Information supplied
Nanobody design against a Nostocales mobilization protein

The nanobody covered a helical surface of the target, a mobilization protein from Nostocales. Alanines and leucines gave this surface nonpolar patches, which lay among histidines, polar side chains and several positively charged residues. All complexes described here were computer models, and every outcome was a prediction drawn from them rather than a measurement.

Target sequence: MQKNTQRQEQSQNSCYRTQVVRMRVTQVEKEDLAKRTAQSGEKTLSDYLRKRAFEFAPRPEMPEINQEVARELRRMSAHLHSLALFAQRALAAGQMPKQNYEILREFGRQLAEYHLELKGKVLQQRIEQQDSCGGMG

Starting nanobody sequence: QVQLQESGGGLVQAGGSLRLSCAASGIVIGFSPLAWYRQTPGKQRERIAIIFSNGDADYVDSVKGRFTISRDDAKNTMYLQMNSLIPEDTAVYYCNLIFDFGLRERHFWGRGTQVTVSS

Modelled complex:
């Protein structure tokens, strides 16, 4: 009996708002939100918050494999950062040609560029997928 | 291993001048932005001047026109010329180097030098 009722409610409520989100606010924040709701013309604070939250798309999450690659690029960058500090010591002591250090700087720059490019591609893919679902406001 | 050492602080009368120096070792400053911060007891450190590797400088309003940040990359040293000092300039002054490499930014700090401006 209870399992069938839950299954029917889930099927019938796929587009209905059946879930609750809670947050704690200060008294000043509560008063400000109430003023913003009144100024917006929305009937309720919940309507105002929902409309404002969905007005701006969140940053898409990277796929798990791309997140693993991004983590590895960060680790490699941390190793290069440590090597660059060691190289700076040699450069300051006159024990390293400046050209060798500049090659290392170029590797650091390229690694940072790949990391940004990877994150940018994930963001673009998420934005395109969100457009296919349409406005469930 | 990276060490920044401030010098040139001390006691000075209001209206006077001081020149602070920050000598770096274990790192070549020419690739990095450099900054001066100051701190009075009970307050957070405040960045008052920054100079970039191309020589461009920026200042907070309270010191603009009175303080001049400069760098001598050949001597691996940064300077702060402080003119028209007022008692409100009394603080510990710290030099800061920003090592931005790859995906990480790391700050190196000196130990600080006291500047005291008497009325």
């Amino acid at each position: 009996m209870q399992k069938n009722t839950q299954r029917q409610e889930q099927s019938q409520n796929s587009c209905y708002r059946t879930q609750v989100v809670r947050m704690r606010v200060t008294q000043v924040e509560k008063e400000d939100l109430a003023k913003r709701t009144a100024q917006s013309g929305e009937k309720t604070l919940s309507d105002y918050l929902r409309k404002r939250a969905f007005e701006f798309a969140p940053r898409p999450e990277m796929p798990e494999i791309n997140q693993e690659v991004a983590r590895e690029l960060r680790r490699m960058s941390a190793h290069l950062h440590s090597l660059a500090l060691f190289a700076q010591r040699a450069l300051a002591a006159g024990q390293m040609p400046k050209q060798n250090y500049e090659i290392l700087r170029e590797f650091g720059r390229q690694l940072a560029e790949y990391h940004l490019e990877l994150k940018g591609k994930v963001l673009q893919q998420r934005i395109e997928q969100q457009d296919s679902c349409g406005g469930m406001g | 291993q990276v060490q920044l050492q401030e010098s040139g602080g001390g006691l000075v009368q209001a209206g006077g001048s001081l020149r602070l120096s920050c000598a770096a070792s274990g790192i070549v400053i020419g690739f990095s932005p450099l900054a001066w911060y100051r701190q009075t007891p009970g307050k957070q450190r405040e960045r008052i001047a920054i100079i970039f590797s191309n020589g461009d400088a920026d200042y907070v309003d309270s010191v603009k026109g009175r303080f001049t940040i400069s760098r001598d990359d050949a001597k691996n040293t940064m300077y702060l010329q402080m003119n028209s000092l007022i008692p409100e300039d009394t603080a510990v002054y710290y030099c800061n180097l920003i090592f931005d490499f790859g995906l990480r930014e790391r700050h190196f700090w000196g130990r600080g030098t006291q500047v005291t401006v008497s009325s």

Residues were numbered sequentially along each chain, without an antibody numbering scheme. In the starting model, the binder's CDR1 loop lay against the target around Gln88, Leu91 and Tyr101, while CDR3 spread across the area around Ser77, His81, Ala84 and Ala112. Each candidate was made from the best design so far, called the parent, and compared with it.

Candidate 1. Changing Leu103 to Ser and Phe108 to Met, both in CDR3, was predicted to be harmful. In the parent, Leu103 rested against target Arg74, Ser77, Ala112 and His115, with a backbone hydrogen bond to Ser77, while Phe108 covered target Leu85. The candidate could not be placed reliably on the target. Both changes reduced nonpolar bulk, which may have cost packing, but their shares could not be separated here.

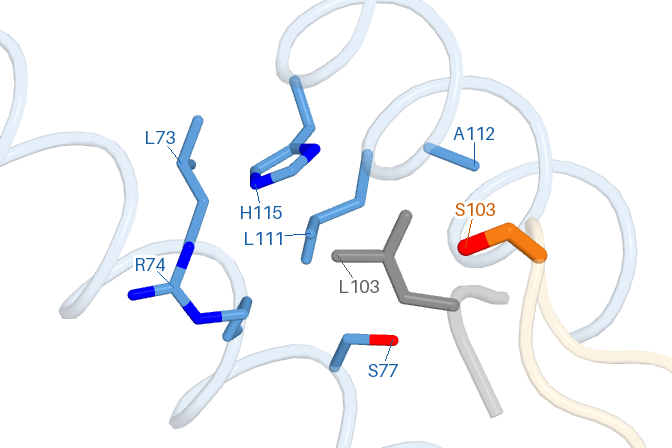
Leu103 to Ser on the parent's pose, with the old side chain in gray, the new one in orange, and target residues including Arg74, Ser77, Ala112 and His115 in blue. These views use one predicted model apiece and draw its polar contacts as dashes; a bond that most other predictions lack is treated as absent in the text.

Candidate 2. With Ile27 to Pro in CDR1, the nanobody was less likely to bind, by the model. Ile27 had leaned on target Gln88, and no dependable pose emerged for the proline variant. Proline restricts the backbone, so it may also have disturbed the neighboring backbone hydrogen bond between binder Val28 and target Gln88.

Goal of the exercise
Hand back the data above exactly, leaving out all pictures.

Answer to the exercise
Nanobody design against a Nostocales mobilization protein

The nanobody covered a helical surface of the target, a mobilization protein from Nostocales. Alanines and leucines gave this surface nonpolar patches, which lay among histidines, polar side chains and several positively charged residues. All complexes described here were computer models, and every outcome was a prediction drawn from them rather than a measurement.

Target sequence: MQKNTQRQEQSQNSCYRTQVVRMRVTQVEKEDLAKRTAQSGEKTLSDYLRKRAFEFAPRPEMPEINQEVARELRRMSAHLHSLALFAQRALAAGQMPKQNYEILREFGRQLAEYHLELKGKVLQQRIEQQDSCGGMG

Starting nanobody sequence: QVQLQESGGGLVQAGGSLRLSCAASGIVIGFSPLAWYRQTPGKQRERIAIIFSNGDADYVDSVKGRFTISRDDAKNTMYLQMNSLIPEDTAVYYCNLIFDFGLRERHFWGRGTQVTVSS

Modelled complex:
């Protein structure tokens, strides 16, 4: 009996708002939100918050494999950062040609560029997928 | 291993001048932005001047026109010329180097030098 009722409610409520989100606010924040709701013309604070939250798309999450690659690029960058500090010591002591250090700087720059490019591609893919679902406001 | 050492602080009368120096070792400053911060007891450190590797400088309003940040990359040293000092300039002054490499930014700090401006 209870399992069938839950299954029917889930099927019938796929587009209905059946879930609750809670947050704690200060008294000043509560008063400000109430003023913003009144100024917006929305009937309720919940309507105002929902409309404002969905007005701006969140940053898409990277796929798990791309997140693993991004983590590895960060680790490699941390190793290069440590090597660059060691190289700076040699450069300051006159024990390293400046050209060798500049090659290392170029590797650091390229690694940072790949990391940004990877994150940018994930963001673009998420934005395109969100457009296919349409406005469930 | 990276060490920044401030010098040139001390006691000075209001209206006077001081020149602070920050000598770096274990790192070549020419690739990095450099900054001066100051701190009075009970307050957070405040960045008052920054100079970039191309020589461009920026200042907070309270010191603009009175303080001049400069760098001598050949001597691996940064300077702060402080003119028209007022008692409100009394603080510990710290030099800061920003090592931005790859995906990480790391700050190196000196130990600080006291500047005291008497009325």
């Amino acid at each position: 009996m209870q399992k069938n009722t839950q299954r029917q409610e889930q099927s019938q409520n796929s587009c209905y708002r059946t879930q609750v989100v809670r947050m704690r606010v200060t008294q000043v924040e509560k008063e400000d939100l109430a003023k913003r709701t009144a100024q917006s013309g929305e009937k309720t604070l919940s309507d105002y918050l929902r409309k404002r939250a969905f007005e701006f798309a969140p940053r898409p999450e990277m796929p798990e494999i791309n997140q693993e690659v991004a983590r590895e690029l960060r680790r490699m960058s941390a190793h290069l950062h440590s090597l660059a500090l060691f190289a700076q010591r040699a450069l300051a002591a006159g024990q390293m040609p400046k050209q060798n250090y500049e090659i290392l700087r170029e590797f650091g720059r390229q690694l940072a560029e790949y990391h940004l490019e990877l994150k940018g591609k994930v963001l673009q893919q998420r934005i395109e997928q969100q457009d296919s679902c349409g406005g469930m406001g | 291993q990276v060490q920044l050492q401030e010098s040139g602080g001390g006691l000075v009368q209001a209206g006077g001048s001081l020149r602070l120096s920050c000598a770096a070792s274990g790192i070549v400053i020419g690739f990095s932005p450099l900054a001066w911060y100051r701190q009075t007891p009970g307050k957070q450190r405040e960045r008052i001047a920054i100079i970039f590797s191309n020589g461009d400088a920026d200042y907070v309003d309270s010191v603009k026109g009175r303080f001049t940040i400069s760098r001598d990359d050949a001597k691996n040293t940064m300077y702060l010329q402080m003119n028209s000092l007022i008692p409100e300039d009394t603080a510990v002054y710290y030099c800061n180097l920003i090592f931005d490499f790859g995906l990480r930014e790391r700050h190196f700090w000196g130990r600080g030098t006291q500047v005291t401006v008497s009325s």

Residues were numbered sequentially along each chain, without an antibody numbering scheme. In the starting model, the binder's CDR1 loop lay against the target around Gln88, Leu91 and Tyr101, while CDR3 spread across the area around Ser77, His81, Ala84 and Ala112. Each candidate was made from the best design so far, called the parent, and compared with it.

Candidate 1. Changing Leu103 to Ser and Phe108 to Met, both in CDR3, was predicted to be harmful. In the parent, Leu103 rested against target Arg74, Ser77, Ala112 and His115, with a backbone hydrogen bond to Ser77, while Phe108 covered target Leu85. The candidate could not be placed reliably on the target. Both changes reduced nonpolar bulk, which may have cost packing, but their shares could not be separated here.

Leu103 to Ser on the parent's pose, with the old side chain in gray, the new one in orange, and target residues including Arg74, Ser77, Ala112 and His115 in blue. These views use one predicted model apiece and draw its polar contacts as dashes; a bond that most other predictions lack is treated as absent in the text.

Candidate 2. With Ile27 to Pro in CDR1, the nanobody was less likely to bind, by the model. Ile27 had leaned on target Gln88, and no dependable pose emerged for the proline variant. Proline restricts the backbone, so it may also have disturbed the neighboring backbone hydrogen bond between binder Val28 and target Gln88.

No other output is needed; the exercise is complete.